Most of us are familiar with the acronym DUI, meaning “driving under the influence.”  A much smaller subset of the population will comprehend the meaning of DWB: “driving while black.”

            As a middle aged white guy, I would probably not have found out about it, but for some second hand experience.  A friend of ours used to work at one of the local Southern California movie theaters while he was in college.  He has since graduated, gotten married, has a twelve year old and teaches high school.  But one night while he was still in college, he drove home at the end of his shift around midnight.  He wasn’t alone; he had one of his coworkers with him, and he dropped him off on his way home.  Moments after dropping off his friend, a siren and flashing lights appeared in his rearview mirror.

            The first words out of the police officer’s mouth were, “How long have you been out of prison?”  Josh had not done anything wrong, had not been speeding, had not turned without using his signal.  Nothing.  He was stopped for one reason and one reason alone: his friend that he’d just dropped off happened to be black.  After telling him to get out of the car, looking through it with a flashlight, and making him open the trunk, the police officer let him go.

            I had a student a few years ago who was a sixty year old pastor of a tiny church in Littlerock.  After about a year and a half of taking classes, we had gotten off on some tangent in our class discussion and he happened to mention the issue of “driving while black” and told us stories about how many times he still got pulled over for no reason—on average about once a month.  He’d find himself asked to “step out of the vehicle” and would be subjected to an inspection, despite having broken no traffic laws.  But he was a black male, and he said that’s just par for the course.  He’d gotten to where he expected to be pulled over and he simply tried not to think about it too much or else he’d get mad.

            I’ve been driving for over forty years and I’ve only been pulled over twice, and both times that was for speeding.  The officer didn’t ask me to get out of the car.  He just wrote me a ticket.  But then I’m not black.

            And then there’s the story from one of the deacons at my church, who happens to be African American.  His oldest son works for a southern California police agency. 

            Meanwhile, his younger son has been pulled over repeatedly, asked to get out of the car, had his car searched, and has gotten a ticket for playing his music too loud; once, two other police cars showed up for one of these incidents as “backup.”  His older brother finds all this “peculiar,” to say the least, though he’s not overly surprised.  After all, he’s a young black male, too, and he has experienced it himself often enough—though once he shows his ID as a police officer, at least they don’t make him get out of his car. 

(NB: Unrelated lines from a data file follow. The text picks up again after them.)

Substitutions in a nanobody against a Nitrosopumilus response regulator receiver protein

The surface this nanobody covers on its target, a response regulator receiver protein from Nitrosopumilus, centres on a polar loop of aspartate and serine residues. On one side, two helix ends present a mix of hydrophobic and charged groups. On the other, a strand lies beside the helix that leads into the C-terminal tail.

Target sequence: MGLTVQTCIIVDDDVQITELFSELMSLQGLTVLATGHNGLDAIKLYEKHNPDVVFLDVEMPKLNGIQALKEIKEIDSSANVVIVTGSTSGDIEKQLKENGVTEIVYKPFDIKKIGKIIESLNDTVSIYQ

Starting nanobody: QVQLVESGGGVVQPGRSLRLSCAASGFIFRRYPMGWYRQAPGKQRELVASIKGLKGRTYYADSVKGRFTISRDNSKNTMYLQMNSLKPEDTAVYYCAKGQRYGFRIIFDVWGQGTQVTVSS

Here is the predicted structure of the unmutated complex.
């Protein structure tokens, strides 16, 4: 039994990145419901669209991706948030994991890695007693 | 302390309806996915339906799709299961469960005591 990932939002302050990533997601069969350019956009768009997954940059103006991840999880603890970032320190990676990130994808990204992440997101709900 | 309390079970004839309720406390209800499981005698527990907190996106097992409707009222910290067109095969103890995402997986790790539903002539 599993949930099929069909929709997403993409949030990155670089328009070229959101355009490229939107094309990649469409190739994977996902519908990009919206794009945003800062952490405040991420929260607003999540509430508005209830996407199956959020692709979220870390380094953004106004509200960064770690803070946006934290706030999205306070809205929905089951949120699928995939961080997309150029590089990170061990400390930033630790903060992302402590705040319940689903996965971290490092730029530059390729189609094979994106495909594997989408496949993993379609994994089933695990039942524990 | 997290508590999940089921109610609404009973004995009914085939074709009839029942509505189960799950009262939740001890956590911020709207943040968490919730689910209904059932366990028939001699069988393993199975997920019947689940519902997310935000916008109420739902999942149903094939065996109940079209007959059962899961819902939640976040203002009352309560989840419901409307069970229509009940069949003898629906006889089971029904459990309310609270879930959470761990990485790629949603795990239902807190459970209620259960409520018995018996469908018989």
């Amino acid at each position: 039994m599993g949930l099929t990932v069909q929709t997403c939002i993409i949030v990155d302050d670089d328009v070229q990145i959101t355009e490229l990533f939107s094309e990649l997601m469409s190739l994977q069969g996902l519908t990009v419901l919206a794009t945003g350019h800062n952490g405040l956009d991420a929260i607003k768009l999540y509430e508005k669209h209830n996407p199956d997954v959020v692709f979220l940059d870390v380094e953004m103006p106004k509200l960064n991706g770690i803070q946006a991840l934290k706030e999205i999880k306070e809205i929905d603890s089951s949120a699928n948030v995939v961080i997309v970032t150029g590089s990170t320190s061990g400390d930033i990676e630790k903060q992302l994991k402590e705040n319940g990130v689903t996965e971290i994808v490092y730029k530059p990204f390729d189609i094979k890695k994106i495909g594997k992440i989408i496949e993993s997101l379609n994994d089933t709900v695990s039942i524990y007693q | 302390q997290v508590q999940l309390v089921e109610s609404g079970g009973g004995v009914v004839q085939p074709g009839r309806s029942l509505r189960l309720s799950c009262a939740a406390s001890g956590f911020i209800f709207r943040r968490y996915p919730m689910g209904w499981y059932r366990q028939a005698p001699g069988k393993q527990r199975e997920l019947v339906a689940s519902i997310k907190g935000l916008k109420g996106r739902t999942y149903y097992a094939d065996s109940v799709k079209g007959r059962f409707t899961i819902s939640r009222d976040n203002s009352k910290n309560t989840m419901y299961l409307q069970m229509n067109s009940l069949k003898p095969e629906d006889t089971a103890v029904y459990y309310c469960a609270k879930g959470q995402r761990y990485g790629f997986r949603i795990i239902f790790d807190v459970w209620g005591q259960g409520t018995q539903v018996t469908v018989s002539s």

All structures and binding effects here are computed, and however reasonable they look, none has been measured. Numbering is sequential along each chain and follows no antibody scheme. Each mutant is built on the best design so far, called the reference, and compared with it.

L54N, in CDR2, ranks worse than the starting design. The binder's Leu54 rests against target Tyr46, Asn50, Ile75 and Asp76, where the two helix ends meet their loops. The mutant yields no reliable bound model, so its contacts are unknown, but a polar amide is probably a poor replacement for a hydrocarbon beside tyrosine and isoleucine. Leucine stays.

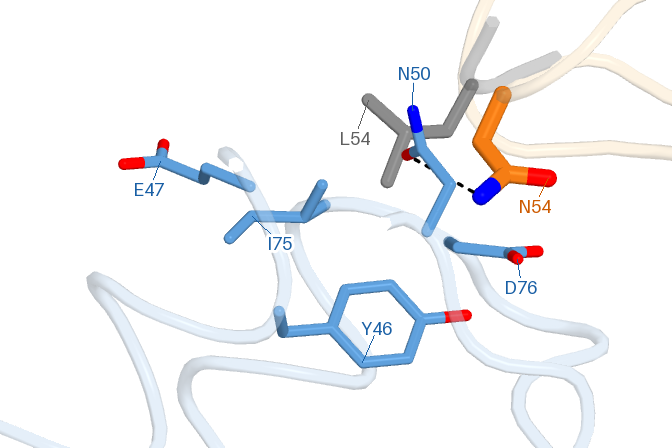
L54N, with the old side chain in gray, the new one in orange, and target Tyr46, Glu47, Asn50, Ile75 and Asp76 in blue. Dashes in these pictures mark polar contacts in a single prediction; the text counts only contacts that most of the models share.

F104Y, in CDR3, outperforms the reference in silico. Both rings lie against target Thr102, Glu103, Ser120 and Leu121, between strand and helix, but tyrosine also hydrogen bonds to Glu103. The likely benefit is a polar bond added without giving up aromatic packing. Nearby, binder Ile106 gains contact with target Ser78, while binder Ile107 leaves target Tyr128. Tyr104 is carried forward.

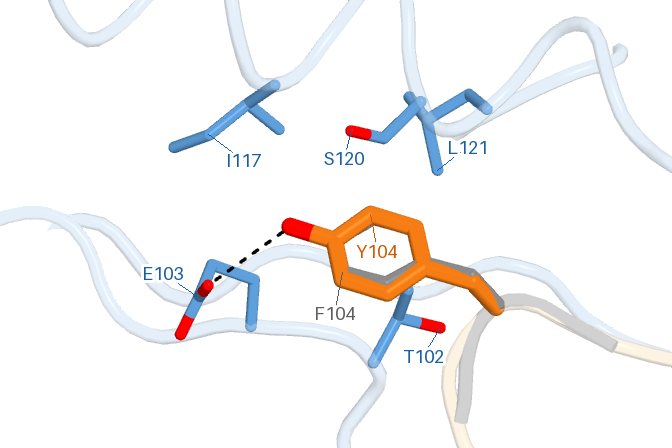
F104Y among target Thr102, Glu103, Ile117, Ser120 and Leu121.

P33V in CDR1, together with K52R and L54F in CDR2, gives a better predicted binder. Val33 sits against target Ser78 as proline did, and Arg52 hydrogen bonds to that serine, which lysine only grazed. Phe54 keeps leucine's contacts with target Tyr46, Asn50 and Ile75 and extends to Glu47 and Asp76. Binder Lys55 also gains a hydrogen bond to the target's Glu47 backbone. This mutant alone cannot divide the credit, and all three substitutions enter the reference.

            I’d like to imagine that these sorts of incidents are out of the ordinary, merely unusual anecdotes that signify nothing.  But over the years I’ve been told too many stories by too many individuals: students, friends and colleagues—to make me not believe that something bad is going on.  The deacon, a middle aged man who works as an engineer periodically has to travel to other states for his company—reports that he finds he experiences similar incidents every place he travels.

            So recently, when I went to Wal-Mart to pick up a few things and I saw eight police cars surrounding a single car with two young black men in the parking lot, my first thought was different than what it might have been a few years ago.  Instead of wondering, “what have those to guys done wrong,” my first question was, “why are they hassling those two guys?  I’ll bet it’s because they’re black.”  The fact that I soon watched the two young black men drive away a few minutes later without even a ticket makes me suspect that my question was not entirely out of line.

            There is a reason why African Americans reacted differently to the OJ verdict than their white neighbors.  When you experience racism on a regular basis, it affects how you look at the world.  If you find yourself being watched, detained, stopped and questioned for no reason on a regular basis, you develop certain attitudes. When every time you walk into a department store you find yourself followed by a security guard, you come to believe that paranoia and the fear that “they don’t trust me because I’m black” is a rational response.  If someone gets kicked every day, don’t be surprised when they start getting nervous any time they see a pair of boots.

            Hundreds of years of slavery caused severe damage to us.  The trauma has not healed yet.  The former mayor (and current city council member) in my Southern California community happens to be African American, even though the city is mostly white and Republican.  So if you automatically assume middle aged white guys are bigots, you need to examine your own prejudices.  Our former mayor is very popular.  I want to hope that he’s not getting pulled over on a regular basis just for DWB. Optimistically, I’d like to think that we’re in remission now when it comes to racism; but then we keep reading about horrors in the newspaper almost every day.  We are obviously still not cured of the disease.  Perhaps some day we’ll think no more about the color of a man’s skin than we do about the color of his hair or the color of his eyes.  But sadly, that day has not arrived.